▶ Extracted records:
-----
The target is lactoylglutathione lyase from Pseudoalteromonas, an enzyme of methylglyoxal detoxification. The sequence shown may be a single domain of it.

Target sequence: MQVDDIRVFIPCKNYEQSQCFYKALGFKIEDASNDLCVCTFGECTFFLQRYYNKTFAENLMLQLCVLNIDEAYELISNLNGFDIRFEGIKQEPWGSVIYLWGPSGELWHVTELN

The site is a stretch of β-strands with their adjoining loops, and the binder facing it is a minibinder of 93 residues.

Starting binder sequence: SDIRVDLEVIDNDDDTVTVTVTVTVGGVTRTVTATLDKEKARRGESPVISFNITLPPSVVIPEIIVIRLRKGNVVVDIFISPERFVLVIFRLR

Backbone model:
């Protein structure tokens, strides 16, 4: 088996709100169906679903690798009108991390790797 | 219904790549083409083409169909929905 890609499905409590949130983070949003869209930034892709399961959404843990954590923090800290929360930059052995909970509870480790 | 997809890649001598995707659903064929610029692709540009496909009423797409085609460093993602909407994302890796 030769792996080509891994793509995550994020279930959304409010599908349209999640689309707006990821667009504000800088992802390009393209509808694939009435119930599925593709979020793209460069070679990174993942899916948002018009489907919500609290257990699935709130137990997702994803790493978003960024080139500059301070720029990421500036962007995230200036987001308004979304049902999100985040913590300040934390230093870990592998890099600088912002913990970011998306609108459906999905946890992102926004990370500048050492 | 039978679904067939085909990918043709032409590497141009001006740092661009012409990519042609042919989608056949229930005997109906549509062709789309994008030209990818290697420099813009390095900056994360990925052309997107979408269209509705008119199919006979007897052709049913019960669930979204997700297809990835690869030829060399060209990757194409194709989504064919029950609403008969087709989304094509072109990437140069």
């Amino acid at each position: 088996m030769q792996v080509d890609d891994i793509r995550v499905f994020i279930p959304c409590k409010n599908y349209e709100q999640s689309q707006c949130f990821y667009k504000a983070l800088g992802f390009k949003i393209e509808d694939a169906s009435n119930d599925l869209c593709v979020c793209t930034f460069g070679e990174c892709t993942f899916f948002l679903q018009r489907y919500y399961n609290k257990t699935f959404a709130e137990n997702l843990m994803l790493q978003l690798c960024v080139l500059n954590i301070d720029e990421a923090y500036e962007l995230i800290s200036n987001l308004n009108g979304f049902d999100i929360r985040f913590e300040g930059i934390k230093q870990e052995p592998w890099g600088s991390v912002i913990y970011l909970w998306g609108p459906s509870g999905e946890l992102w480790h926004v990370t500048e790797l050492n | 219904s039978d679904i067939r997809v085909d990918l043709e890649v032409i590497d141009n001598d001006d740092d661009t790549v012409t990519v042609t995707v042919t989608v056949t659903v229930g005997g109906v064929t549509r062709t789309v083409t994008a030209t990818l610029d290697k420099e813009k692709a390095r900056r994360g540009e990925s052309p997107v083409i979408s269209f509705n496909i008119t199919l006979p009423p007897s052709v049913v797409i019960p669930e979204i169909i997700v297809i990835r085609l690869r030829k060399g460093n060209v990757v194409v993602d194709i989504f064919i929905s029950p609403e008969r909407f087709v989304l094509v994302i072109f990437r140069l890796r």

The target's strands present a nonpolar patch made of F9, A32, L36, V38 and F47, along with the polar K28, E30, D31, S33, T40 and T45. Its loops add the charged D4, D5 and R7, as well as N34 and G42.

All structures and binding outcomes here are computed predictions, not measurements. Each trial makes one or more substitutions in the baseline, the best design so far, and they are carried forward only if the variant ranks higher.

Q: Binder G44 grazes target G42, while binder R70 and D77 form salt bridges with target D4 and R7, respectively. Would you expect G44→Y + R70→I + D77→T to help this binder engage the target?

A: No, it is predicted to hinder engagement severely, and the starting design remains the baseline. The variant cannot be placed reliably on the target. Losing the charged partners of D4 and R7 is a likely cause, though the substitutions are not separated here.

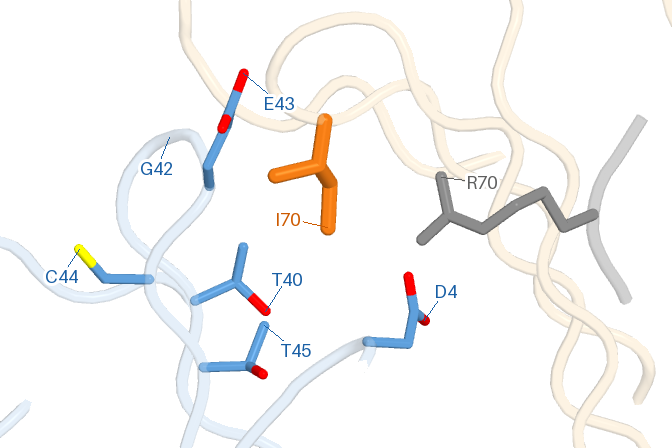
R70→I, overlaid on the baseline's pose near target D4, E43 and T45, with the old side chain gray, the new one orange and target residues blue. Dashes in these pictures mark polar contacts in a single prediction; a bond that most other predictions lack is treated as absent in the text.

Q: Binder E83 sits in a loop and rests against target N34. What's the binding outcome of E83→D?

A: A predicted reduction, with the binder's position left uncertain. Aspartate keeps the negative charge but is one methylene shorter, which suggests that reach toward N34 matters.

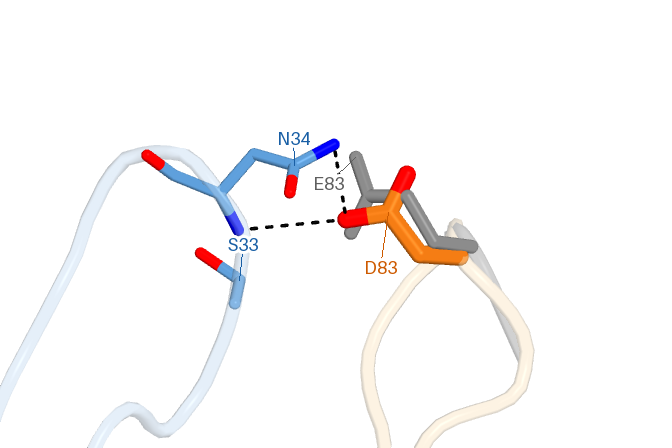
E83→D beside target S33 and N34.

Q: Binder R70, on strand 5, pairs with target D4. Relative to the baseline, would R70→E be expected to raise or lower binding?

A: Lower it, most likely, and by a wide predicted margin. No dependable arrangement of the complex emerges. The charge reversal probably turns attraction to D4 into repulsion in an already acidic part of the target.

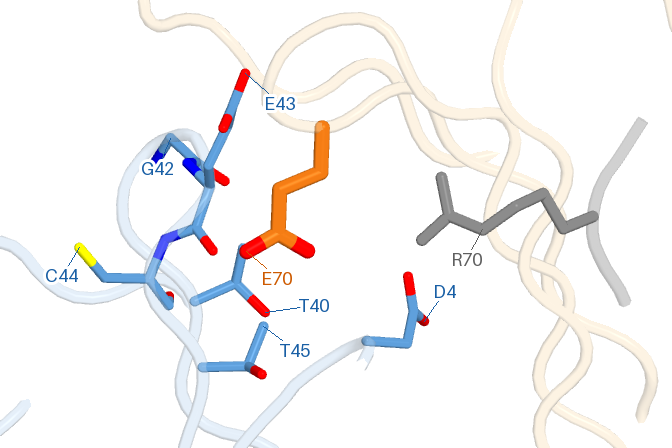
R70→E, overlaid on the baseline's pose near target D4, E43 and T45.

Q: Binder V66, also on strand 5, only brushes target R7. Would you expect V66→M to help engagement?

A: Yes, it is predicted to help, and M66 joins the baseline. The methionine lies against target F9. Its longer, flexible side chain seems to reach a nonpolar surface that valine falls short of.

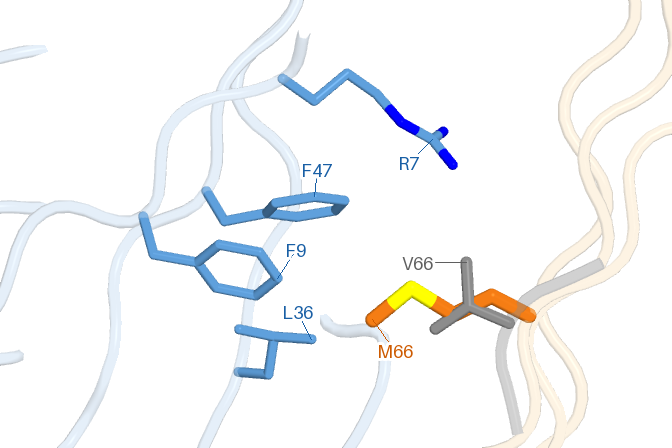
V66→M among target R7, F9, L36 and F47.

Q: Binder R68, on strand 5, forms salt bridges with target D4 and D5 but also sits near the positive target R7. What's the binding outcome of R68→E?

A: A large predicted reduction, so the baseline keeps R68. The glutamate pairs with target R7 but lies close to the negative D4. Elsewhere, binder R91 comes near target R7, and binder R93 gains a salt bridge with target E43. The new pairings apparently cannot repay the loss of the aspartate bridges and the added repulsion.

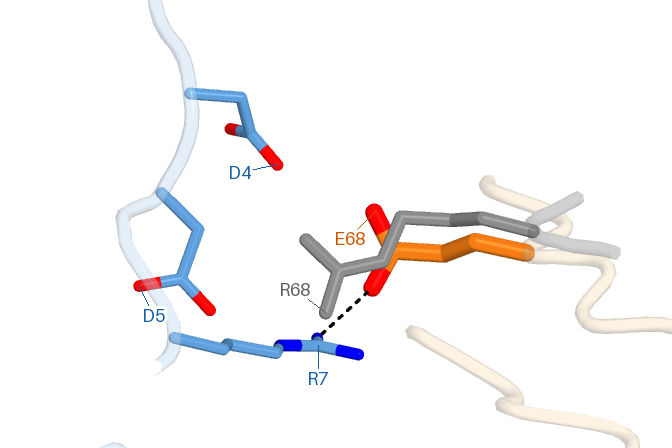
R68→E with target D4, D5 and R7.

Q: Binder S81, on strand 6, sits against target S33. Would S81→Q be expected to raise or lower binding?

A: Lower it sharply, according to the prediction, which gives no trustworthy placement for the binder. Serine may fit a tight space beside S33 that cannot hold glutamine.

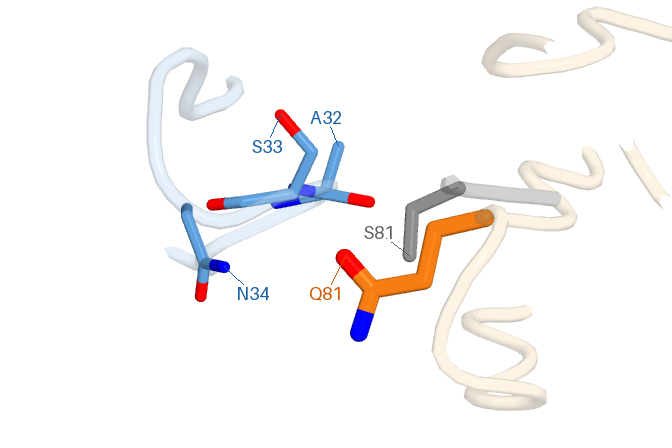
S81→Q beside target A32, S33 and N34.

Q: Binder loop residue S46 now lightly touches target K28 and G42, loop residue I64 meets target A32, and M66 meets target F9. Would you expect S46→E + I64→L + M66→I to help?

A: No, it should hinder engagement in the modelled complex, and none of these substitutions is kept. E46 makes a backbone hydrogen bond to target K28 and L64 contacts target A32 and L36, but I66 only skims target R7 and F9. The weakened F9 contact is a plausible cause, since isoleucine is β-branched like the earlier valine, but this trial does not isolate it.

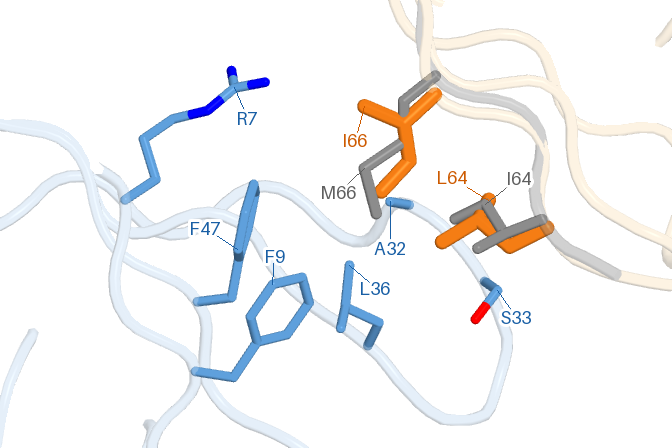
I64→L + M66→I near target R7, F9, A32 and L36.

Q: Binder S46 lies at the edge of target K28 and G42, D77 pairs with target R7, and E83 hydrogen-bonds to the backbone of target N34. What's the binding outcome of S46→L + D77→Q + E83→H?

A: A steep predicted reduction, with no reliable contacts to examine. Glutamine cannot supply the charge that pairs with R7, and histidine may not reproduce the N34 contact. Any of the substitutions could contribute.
-----
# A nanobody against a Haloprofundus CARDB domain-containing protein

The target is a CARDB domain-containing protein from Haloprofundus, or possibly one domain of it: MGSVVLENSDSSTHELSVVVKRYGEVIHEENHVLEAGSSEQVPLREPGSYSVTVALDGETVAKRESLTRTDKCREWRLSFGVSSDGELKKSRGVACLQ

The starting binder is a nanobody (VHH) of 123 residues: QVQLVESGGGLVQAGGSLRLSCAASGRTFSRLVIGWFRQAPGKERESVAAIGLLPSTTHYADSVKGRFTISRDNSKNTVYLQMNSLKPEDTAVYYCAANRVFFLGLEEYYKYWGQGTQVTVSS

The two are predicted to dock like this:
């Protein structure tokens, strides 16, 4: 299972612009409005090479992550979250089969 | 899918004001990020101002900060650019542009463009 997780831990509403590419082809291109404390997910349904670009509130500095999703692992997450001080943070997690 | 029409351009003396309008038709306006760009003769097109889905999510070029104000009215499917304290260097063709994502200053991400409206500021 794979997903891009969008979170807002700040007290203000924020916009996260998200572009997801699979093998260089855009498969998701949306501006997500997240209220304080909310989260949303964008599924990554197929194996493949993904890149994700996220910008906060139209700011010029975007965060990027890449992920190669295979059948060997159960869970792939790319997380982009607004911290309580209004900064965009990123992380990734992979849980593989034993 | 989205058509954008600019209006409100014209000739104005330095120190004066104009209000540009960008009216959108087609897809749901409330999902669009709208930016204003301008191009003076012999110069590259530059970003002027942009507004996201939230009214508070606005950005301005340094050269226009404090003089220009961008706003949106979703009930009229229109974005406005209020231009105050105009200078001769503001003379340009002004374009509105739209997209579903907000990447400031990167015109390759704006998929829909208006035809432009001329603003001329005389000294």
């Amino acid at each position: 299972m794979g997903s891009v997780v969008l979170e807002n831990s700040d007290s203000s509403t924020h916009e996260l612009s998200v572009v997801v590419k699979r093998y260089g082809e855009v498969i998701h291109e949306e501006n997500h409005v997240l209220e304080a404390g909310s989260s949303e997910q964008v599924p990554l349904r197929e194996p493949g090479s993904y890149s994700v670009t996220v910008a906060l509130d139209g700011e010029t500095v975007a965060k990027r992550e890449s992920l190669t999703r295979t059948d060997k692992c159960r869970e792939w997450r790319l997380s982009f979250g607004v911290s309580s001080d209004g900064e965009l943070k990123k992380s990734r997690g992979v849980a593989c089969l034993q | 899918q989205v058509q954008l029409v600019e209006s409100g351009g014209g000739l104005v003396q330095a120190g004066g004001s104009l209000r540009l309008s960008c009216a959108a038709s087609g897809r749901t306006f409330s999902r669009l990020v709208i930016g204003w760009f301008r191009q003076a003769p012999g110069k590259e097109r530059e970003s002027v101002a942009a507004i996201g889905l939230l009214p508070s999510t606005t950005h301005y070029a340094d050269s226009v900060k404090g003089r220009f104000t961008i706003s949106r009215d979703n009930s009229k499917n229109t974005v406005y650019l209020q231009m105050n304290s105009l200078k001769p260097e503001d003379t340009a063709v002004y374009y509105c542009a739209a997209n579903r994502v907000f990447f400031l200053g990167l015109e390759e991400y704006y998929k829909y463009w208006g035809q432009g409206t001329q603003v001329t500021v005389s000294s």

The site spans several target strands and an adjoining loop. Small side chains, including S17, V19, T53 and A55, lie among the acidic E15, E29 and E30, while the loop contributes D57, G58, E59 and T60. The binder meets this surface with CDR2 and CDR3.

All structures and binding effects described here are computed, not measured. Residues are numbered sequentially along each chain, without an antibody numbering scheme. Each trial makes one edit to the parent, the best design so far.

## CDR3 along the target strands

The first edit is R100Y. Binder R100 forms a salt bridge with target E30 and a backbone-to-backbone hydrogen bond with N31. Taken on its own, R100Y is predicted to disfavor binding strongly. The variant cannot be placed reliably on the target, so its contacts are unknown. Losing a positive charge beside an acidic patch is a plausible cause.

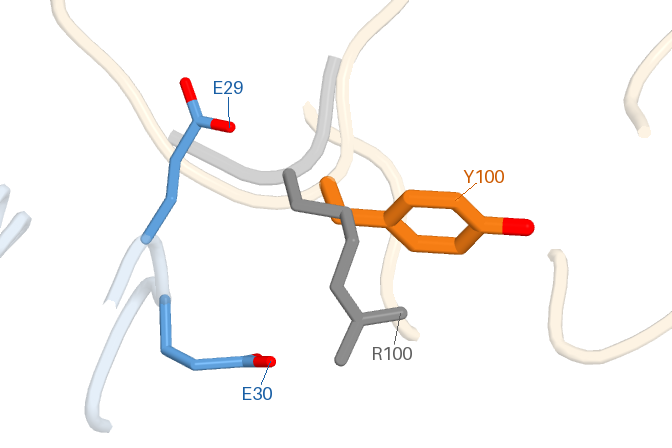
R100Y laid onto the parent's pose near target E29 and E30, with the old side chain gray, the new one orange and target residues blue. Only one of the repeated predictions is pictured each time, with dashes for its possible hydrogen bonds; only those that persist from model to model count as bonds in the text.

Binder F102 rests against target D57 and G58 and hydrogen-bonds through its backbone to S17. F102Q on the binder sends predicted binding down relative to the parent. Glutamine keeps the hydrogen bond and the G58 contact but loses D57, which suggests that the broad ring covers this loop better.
-----
▶ Try it:
Copy the stretch of the records above that runs from the line with "The site spans" through the line with "The first edit". Both end lines belong in the copy, and nothing else does.

▶ Exercise result:
The site spans several target strands and an adjoining loop. Small side chains, including S17, V19, T53 and A55, lie among the acidic E15, E29 and E30, while the loop contributes D57, G58, E59 and T60. The binder meets this surface with CDR2 and CDR3.

All structures and binding effects described here are computed, not measured. Residues are numbered sequentially along each chain, without an antibody numbering scheme. Each trial makes one edit to the parent, the best design so far.

## CDR3 along the target strands

The first edit is R100Y. Binder R100 forms a salt bridge with target E30 and a backbone-to-backbone hydrogen bond with N31. Taken on its own, R100Y is predicted to disfavor binding strongly. The variant cannot be placed reliably on the target, so its contacts are unknown. Losing a positive charge beside an acidic patch is a plausible cause.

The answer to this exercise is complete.